I am thoroughly French. I accept the entire history of France as a part of me. I have always made a distinction between Vichy France, which was anti-Semitic and segregationist, and the France of Gen. Charles de Gaulle and Jacques Chirac. Chirac was the first president of the Republic of France to have recognized, in 1995, the irrefutable responsibility of the French state in the deportation of tens of thousands of French Jews to the Nazi camps. Let’s not forget that it was the Vichy government that put in place a contemptible anti-Semitic policy whose only goal was the deportation of all the Jews of France.

Then for you Vichy was not a simple aside in the history of France?

The Vichy regime bears an enormous responsibility for that dark chapter of the history of France. One-quarter of the Jewish population of France perished in the Nazi gas chambers. But we must remember that the remaining three-quarters were saved thanks to the solidarity of very courageous French people who, at the peril of their lives, helped the persecuted Jews to escape the Nazis by finding a refuge for them. I will never forget that masterful lesson in fraternity. During World War II, France was torn apart by a civil war between two camps with two antithetical visions of the country.
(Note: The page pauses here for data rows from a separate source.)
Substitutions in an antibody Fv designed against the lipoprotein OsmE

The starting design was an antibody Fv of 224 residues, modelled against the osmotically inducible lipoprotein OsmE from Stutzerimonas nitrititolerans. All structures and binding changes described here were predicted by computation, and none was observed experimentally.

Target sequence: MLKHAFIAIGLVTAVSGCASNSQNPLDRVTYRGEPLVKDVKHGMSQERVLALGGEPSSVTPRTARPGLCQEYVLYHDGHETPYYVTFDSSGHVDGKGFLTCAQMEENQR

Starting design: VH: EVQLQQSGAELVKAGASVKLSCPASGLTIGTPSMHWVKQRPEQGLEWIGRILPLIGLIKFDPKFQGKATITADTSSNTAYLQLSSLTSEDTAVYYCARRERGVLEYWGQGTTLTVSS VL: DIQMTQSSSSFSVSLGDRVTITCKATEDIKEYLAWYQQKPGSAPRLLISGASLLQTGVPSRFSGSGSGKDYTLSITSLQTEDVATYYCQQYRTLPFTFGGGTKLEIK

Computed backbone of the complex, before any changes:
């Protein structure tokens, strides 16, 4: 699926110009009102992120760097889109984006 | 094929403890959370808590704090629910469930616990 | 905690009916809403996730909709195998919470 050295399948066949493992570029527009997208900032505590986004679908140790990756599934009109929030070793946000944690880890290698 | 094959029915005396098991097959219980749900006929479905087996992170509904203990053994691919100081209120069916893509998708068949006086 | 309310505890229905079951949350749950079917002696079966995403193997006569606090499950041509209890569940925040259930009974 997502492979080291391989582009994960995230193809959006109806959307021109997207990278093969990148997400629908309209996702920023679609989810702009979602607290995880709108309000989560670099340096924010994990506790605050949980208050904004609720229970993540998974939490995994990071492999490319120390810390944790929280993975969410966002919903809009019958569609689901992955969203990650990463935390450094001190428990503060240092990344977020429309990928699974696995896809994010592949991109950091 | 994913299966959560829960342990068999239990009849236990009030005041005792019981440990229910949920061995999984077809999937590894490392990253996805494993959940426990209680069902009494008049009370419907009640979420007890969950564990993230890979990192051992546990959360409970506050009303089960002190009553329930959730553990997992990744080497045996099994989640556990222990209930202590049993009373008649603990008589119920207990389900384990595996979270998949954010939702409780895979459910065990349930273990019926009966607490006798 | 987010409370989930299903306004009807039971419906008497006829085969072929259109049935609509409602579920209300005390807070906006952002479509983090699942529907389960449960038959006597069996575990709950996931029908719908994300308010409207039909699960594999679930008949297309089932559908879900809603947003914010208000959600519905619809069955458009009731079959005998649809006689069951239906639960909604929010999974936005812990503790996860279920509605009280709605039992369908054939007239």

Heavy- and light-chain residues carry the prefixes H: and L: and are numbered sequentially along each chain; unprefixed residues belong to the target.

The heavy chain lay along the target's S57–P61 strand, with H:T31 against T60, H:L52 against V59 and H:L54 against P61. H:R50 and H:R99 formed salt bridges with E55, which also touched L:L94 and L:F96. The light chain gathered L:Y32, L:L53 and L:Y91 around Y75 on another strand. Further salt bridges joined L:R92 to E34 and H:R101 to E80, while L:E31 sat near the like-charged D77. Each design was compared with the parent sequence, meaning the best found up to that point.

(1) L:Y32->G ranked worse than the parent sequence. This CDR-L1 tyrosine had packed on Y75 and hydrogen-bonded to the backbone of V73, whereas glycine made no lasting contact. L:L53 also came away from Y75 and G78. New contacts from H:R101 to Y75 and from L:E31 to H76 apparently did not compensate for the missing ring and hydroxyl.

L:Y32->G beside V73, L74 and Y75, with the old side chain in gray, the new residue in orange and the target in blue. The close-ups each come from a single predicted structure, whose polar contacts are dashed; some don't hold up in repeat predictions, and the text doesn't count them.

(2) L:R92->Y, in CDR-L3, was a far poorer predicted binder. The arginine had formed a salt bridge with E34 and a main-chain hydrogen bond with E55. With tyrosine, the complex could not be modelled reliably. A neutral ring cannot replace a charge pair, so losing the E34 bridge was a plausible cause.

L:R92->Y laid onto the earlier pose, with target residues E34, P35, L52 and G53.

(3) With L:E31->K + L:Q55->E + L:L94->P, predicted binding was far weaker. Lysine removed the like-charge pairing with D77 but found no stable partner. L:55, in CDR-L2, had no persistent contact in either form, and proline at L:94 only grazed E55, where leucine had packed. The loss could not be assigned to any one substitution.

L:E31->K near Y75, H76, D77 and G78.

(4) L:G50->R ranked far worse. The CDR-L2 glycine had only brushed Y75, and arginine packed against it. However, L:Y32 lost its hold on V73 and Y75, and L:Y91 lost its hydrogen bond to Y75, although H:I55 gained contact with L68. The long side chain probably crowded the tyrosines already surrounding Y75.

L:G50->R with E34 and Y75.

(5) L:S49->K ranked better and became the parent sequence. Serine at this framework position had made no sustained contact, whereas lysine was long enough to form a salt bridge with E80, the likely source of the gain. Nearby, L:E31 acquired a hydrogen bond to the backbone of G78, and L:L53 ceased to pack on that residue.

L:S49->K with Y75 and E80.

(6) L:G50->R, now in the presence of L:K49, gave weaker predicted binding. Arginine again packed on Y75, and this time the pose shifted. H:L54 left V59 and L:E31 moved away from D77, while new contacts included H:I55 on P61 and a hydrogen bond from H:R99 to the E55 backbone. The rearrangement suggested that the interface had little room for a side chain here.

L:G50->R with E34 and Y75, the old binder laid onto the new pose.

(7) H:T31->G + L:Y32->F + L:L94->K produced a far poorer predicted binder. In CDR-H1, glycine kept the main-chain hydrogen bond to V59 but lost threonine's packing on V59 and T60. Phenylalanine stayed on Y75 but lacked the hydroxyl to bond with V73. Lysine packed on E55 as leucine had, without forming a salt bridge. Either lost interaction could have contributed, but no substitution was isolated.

It was not the French Resistance that saved thousands of Jews, but brave citizens and Catholic priests who were very aware that the Jews who were arrested were doomed to die.

Does the rapid upsurge of the National Front discourage you after you have fought that party of the extreme right for so long?
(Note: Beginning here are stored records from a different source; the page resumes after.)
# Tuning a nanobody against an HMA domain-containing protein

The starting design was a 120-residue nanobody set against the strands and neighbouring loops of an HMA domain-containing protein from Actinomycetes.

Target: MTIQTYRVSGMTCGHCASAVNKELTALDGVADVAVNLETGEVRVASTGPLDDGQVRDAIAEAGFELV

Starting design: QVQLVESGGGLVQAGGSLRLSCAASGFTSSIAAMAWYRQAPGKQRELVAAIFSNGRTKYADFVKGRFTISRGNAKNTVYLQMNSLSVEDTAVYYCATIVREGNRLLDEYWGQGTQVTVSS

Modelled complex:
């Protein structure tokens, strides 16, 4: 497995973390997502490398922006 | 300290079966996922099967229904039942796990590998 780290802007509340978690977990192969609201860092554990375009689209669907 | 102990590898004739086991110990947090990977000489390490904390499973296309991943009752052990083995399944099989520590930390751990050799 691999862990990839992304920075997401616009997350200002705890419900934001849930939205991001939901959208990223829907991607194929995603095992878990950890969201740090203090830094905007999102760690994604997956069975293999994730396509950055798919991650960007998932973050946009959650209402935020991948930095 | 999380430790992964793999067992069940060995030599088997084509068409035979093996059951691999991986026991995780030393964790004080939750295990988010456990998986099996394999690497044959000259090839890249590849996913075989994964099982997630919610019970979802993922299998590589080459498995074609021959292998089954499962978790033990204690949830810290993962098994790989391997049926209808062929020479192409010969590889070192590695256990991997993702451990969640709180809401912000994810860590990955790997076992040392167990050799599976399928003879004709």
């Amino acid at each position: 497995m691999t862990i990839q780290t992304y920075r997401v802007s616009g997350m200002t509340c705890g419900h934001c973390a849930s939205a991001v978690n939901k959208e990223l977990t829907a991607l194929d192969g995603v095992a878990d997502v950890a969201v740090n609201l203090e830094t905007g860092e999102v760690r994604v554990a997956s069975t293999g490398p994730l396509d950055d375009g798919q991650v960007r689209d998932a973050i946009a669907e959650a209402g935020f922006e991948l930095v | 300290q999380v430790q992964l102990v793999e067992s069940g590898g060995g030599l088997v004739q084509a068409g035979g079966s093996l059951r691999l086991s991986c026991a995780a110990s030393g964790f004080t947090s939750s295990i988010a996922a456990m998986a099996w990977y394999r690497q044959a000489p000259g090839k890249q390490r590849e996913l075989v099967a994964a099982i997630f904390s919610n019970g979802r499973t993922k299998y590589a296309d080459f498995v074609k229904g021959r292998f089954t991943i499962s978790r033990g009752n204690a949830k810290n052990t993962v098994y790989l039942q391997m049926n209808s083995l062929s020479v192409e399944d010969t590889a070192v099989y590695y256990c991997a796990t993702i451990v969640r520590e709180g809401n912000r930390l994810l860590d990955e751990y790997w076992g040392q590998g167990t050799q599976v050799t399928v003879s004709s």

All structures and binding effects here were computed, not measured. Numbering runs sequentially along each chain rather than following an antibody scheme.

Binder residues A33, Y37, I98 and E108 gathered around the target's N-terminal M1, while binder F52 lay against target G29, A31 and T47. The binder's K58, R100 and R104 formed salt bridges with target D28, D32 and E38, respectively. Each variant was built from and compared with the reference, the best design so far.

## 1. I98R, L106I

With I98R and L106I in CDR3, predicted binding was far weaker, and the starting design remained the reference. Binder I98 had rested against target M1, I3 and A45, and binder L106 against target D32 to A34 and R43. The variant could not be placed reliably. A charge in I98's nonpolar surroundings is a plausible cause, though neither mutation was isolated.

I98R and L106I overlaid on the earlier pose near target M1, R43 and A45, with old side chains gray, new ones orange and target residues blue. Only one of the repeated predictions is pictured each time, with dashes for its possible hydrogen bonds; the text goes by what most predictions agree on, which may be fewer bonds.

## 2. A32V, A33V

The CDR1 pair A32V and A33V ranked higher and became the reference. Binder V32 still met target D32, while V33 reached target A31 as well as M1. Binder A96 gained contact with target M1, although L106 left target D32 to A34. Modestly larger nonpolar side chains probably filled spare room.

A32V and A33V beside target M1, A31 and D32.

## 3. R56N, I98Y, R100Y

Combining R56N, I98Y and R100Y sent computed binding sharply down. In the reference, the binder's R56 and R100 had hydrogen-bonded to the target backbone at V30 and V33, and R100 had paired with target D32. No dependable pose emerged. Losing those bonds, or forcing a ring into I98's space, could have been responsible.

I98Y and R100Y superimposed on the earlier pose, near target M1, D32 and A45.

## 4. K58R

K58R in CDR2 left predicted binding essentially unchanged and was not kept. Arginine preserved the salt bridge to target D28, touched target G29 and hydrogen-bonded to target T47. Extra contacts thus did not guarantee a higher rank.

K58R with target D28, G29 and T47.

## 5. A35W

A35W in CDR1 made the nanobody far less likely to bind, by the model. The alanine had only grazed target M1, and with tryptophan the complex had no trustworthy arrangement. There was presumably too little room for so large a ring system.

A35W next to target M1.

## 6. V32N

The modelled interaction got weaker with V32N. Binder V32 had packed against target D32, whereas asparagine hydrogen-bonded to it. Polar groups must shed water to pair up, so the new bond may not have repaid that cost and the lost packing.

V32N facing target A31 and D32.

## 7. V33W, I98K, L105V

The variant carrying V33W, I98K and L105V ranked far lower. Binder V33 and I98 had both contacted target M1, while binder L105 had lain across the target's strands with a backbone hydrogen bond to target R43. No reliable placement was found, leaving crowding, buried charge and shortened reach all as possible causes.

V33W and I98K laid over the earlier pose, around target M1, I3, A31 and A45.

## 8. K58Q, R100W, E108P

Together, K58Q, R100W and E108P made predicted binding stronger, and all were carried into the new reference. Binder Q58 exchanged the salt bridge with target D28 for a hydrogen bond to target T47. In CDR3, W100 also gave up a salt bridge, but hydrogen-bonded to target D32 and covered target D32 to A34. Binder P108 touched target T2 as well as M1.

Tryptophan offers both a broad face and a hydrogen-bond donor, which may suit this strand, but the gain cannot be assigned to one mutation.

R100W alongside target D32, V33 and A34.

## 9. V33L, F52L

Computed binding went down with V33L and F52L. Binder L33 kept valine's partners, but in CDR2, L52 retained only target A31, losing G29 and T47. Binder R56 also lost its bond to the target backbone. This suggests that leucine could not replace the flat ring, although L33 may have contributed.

If Marine Le Pen wins the presidential election in 2017 – a terrifying scenario that unfortunately is more plausible every day, because all the opinion polls predict that the head of the National Front will get to the second round of the presidential election in 2017 – Beate and I will leave France for good. We have been fighting against Jean-Marie Le Pen for 30 years. We succeeded in having him condemned in June 2013 for his pathetic declaration of 2005: “In France, at least, the German occupation was not especially inhumane.” 

A France governed by the National Front would be a vulgar insult to the republican values in which my family and I fundamentally believe. We will leave, because we are not candidates for martyrdom.

How do you see the future of the Jews of France?

Today, Jews are leaving France because they no longer accept the fact that their children may be physically attacked or humiliated at school or in the street. They are caught between an extreme right that keeps rising and the Muslim fundamentalist suicidal terrorism that has perpetrated some contemptible attacks in recent years. 

Today, a strong current of anti-Jewish hate coming from the Muslim Arab world has become firmly rooted in the volatile French suburbs, where the majority of the residents are Arabs from North Africa. Jews are also very exasperated by the unrestrained anti-Israel stance of the French media, which never cease to unjustly vilify the State of Israel. 

It’s true that today there’s a real will to leave France, but for the moment, it only involves about 10,000 Jews out of some 500,000 who still live here. A National Front victory in the 2017 presidential election would certainly strengthen the exodus of Jews from France. 

This interview has been edited and condensed for style and clarity. It has been translated from the original French.